• [Supplied information]
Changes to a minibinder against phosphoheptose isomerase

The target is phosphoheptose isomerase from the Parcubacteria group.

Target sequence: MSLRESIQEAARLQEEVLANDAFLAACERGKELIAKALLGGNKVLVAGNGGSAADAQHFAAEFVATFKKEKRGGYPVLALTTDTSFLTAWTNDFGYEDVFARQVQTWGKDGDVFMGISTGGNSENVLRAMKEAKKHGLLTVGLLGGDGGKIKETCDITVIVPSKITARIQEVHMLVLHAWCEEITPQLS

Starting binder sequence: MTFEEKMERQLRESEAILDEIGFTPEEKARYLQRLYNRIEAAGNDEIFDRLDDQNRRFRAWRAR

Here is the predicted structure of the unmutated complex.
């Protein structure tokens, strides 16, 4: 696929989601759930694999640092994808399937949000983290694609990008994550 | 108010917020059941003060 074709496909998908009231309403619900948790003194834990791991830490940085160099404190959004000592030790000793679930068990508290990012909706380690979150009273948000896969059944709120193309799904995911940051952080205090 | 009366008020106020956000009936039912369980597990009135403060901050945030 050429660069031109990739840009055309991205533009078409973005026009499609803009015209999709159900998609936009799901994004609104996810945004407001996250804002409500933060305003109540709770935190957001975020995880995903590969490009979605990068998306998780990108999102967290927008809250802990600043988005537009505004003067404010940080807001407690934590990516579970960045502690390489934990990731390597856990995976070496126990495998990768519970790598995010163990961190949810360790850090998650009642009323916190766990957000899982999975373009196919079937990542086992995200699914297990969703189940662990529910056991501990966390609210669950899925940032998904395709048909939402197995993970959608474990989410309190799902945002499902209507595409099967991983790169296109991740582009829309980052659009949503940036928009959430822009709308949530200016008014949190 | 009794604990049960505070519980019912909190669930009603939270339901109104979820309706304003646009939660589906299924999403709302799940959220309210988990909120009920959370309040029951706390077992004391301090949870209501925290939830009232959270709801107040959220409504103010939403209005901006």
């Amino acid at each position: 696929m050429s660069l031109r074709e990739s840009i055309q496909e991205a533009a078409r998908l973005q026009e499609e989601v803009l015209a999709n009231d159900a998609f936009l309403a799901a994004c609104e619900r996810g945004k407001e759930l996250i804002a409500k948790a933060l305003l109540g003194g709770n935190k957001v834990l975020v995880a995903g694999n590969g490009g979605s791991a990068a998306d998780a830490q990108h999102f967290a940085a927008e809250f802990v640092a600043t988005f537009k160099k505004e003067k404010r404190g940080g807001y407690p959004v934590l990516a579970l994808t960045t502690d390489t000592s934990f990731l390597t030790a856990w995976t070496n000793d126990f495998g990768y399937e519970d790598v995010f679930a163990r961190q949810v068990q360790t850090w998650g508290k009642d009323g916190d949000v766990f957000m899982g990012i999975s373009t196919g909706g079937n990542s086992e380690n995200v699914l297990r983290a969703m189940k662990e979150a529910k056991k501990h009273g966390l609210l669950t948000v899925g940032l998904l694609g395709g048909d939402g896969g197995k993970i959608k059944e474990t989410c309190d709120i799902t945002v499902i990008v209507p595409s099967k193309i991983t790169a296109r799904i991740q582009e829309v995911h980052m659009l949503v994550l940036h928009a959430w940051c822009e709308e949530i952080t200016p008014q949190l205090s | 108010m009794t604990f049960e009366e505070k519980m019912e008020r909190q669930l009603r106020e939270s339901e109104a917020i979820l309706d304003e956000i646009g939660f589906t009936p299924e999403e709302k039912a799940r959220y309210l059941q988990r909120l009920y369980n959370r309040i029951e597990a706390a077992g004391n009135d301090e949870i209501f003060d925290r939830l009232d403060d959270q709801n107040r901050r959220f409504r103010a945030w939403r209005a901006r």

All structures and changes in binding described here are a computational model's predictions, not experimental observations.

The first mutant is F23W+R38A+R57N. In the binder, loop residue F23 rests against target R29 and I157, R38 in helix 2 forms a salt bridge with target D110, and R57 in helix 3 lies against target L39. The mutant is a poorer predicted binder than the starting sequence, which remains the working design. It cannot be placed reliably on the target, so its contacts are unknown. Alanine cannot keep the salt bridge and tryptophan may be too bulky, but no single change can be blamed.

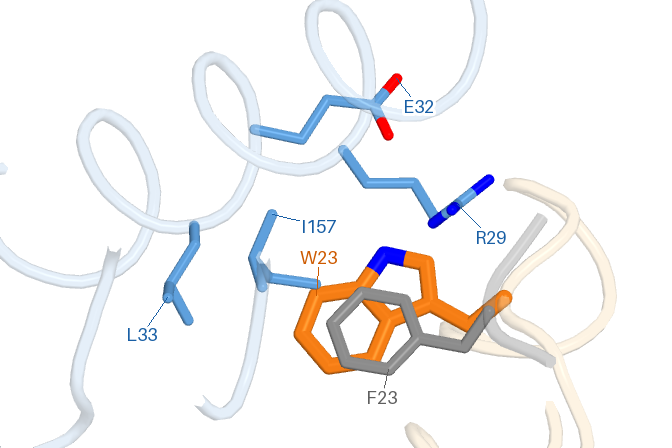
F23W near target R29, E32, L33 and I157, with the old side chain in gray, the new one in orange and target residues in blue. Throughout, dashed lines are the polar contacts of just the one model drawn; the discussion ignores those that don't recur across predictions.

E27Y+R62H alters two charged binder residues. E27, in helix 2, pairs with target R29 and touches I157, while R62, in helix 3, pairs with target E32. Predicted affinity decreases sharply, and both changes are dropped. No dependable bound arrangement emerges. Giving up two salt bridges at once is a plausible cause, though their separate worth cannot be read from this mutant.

• [What to do]
Before you return the listing exactly, strip out its pictures.

• [Answer to this exercise]
Changes to a minibinder against phosphoheptose isomerase

The target is phosphoheptose isomerase from the Parcubacteria group.

Target sequence: MSLRESIQEAARLQEEVLANDAFLAACERGKELIAKALLGGNKVLVAGNGGSAADAQHFAAEFVATFKKEKRGGYPVLALTTDTSFLTAWTNDFGYEDVFARQVQTWGKDGDVFMGISTGGNSENVLRAMKEAKKHGLLTVGLLGGDGGKIKETCDITVIVPSKITARIQEVHMLVLHAWCEEITPQLS

Starting binder sequence: MTFEEKMERQLRESEAILDEIGFTPEEKARYLQRLYNRIEAAGNDEIFDRLDDQNRRFRAWRAR

Here is the predicted structure of the unmutated complex.
């Protein structure tokens, strides 16, 4: 696929989601759930694999640092994808399937949000983290694609990008994550 | 108010917020059941003060 074709496909998908009231309403619900948790003194834990791991830490940085160099404190959004000592030790000793679930068990508290990012909706380690979150009273948000896969059944709120193309799904995911940051952080205090 | 009366008020106020956000009936039912369980597990009135403060901050945030 050429660069031109990739840009055309991205533009078409973005026009499609803009015209999709159900998609936009799901994004609104996810945004407001996250804002409500933060305003109540709770935190957001975020995880995903590969490009979605990068998306998780990108999102967290927008809250802990600043988005537009505004003067404010940080807001407690934590990516579970960045502690390489934990990731390597856990995976070496126990495998990768519970790598995010163990961190949810360790850090998650009642009323916190766990957000899982999975373009196919079937990542086992995200699914297990969703189940662990529910056991501990966390609210669950899925940032998904395709048909939402197995993970959608474990989410309190799902945002499902209507595409099967991983790169296109991740582009829309980052659009949503940036928009959430822009709308949530200016008014949190 | 009794604990049960505070519980019912909190669930009603939270339901109104979820309706304003646009939660589906299924999403709302799940959220309210988990909120009920959370309040029951706390077992004391301090949870209501925290939830009232959270709801107040959220409504103010939403209005901006």
């Amino acid at each position: 696929m050429s660069l031109r074709e990739s840009i055309q496909e991205a533009a078409r998908l973005q026009e499609e989601v803009l015209a999709n009231d159900a998609f936009l309403a799901a994004c609104e619900r996810g945004k407001e759930l996250i804002a409500k948790a933060l305003l109540g003194g709770n935190k957001v834990l975020v995880a995903g694999n590969g490009g979605s791991a990068a998306d998780a830490q990108h999102f967290a940085a927008e809250f802990v640092a600043t988005f537009k160099k505004e003067k404010r404190g940080g807001y407690p959004v934590l990516a579970l994808t960045t502690d390489t000592s934990f990731l390597t030790a856990w995976t070496n000793d126990f495998g990768y399937e519970d790598v995010f679930a163990r961190q949810v068990q360790t850090w998650g508290k009642d009323g916190d949000v766990f957000m899982g990012i999975s373009t196919g909706g079937n990542s086992e380690n995200v699914l297990r983290a969703m189940k662990e979150a529910k056991k501990h009273g966390l609210l669950t948000v899925g940032l998904l694609g395709g048909d939402g896969g197995k993970i959608k059944e474990t989410c309190d709120i799902t945002v499902i990008v209507p595409s099967k193309i991983t790169a296109r799904i991740q582009e829309v995911h980052m659009l949503v994550l940036h928009a959430w940051c822009e709308e949530i952080t200016p008014q949190l205090s | 108010m009794t604990f049960e009366e505070k519980m019912e008020r909190q669930l009603r106020e939270s339901e109104a917020i979820l309706d304003e956000i646009g939660f589906t009936p299924e999403e709302k039912a799940r959220y309210l059941q988990r909120l009920y369980n959370r309040i029951e597990a706390a077992g004391n009135d301090e949870i209501f003060d925290r939830l009232d403060d959270q709801n107040r901050r959220f409504r103010a945030w939403r209005a901006r």

All structures and changes in binding described here are a computational model's predictions, not experimental observations.

The first mutant is F23W+R38A+R57N. In the binder, loop residue F23 rests against target R29 and I157, R38 in helix 2 forms a salt bridge with target D110, and R57 in helix 3 lies against target L39. The mutant is a poorer predicted binder than the starting sequence, which remains the working design. It cannot be placed reliably on the target, so its contacts are unknown. Alanine cannot keep the salt bridge and tryptophan may be too bulky, but no single change can be blamed.

F23W near target R29, E32, L33 and I157, with the old side chain in gray, the new one in orange and target residues in blue. Throughout, dashed lines are the polar contacts of just the one model drawn; the discussion ignores those that don't recur across predictions.

E27Y+R62H alters two charged binder residues. E27, in helix 2, pairs with target R29 and touches I157, while R62, in helix 3, pairs with target E32. Predicted affinity decreases sharply, and both changes are dropped. No dependable bound arrangement emerges. Giving up two salt bridges at once is a plausible cause, though their separate worth cannot be read from this mutant.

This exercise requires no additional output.